## INSTRUCTIONS TO FOLLOW:
In the entries below, some lines contain "strand"; work out how many and answer with the figure only.

## RECORDS FOR THIS TASK:
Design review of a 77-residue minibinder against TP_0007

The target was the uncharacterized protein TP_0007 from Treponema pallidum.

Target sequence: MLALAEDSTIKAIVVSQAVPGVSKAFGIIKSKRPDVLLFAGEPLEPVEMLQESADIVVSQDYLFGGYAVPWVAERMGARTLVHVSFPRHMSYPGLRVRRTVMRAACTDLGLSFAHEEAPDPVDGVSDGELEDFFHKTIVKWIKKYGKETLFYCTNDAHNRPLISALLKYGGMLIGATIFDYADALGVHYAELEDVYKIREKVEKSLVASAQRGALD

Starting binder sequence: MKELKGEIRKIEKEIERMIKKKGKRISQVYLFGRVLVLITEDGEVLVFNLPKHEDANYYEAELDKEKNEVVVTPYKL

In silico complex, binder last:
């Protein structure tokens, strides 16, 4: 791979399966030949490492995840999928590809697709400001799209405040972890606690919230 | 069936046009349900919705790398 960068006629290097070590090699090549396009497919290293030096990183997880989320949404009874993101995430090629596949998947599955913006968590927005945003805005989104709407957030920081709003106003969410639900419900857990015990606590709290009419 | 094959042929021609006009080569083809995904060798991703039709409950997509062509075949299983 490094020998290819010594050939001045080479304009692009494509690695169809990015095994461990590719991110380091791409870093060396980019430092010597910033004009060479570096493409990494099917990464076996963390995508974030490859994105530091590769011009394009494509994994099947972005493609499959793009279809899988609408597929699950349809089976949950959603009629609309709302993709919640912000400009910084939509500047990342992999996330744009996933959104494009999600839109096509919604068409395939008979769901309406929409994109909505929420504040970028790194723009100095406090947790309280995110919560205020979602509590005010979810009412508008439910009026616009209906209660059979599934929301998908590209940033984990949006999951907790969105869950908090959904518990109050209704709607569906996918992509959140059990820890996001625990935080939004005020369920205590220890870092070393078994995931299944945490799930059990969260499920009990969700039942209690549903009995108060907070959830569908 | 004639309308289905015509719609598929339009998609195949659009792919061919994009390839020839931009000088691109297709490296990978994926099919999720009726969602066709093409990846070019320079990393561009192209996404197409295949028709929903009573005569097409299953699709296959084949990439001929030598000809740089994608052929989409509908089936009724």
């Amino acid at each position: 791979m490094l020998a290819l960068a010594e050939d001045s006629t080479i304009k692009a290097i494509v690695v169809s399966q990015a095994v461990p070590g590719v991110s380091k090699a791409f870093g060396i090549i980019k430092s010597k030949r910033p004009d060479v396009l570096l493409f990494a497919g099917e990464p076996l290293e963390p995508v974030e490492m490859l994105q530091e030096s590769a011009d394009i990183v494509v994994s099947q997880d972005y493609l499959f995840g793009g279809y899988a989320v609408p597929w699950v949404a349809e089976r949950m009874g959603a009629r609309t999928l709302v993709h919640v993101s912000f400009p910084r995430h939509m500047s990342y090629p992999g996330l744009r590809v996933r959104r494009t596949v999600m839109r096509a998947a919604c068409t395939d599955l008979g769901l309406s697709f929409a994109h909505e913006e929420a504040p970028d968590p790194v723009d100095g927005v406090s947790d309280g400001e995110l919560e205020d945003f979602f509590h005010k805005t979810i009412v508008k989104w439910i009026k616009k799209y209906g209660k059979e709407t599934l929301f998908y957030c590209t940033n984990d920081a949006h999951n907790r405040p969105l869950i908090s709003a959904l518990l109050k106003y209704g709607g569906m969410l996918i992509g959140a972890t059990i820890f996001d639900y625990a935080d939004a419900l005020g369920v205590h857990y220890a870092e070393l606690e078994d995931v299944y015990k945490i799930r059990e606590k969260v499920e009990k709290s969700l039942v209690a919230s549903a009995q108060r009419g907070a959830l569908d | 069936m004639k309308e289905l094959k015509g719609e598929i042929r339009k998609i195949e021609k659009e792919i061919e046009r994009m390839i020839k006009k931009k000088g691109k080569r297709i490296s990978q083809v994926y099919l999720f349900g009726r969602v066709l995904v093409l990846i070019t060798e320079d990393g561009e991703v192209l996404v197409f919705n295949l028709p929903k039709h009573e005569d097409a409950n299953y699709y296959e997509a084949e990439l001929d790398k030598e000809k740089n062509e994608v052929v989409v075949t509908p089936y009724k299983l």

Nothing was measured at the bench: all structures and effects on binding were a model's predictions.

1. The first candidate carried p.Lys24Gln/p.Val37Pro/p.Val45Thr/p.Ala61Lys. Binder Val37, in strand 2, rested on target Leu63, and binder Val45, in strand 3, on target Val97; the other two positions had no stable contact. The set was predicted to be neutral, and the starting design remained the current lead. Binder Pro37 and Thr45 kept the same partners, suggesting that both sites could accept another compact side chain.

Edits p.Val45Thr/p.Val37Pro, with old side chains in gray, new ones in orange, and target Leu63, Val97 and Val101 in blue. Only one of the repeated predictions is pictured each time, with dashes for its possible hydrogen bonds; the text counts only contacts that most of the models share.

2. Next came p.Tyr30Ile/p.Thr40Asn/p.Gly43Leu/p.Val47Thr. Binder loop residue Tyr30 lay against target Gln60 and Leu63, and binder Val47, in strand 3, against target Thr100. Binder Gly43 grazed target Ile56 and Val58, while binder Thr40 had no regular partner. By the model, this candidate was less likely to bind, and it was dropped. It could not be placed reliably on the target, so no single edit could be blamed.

## OUTPUT BELOW:
2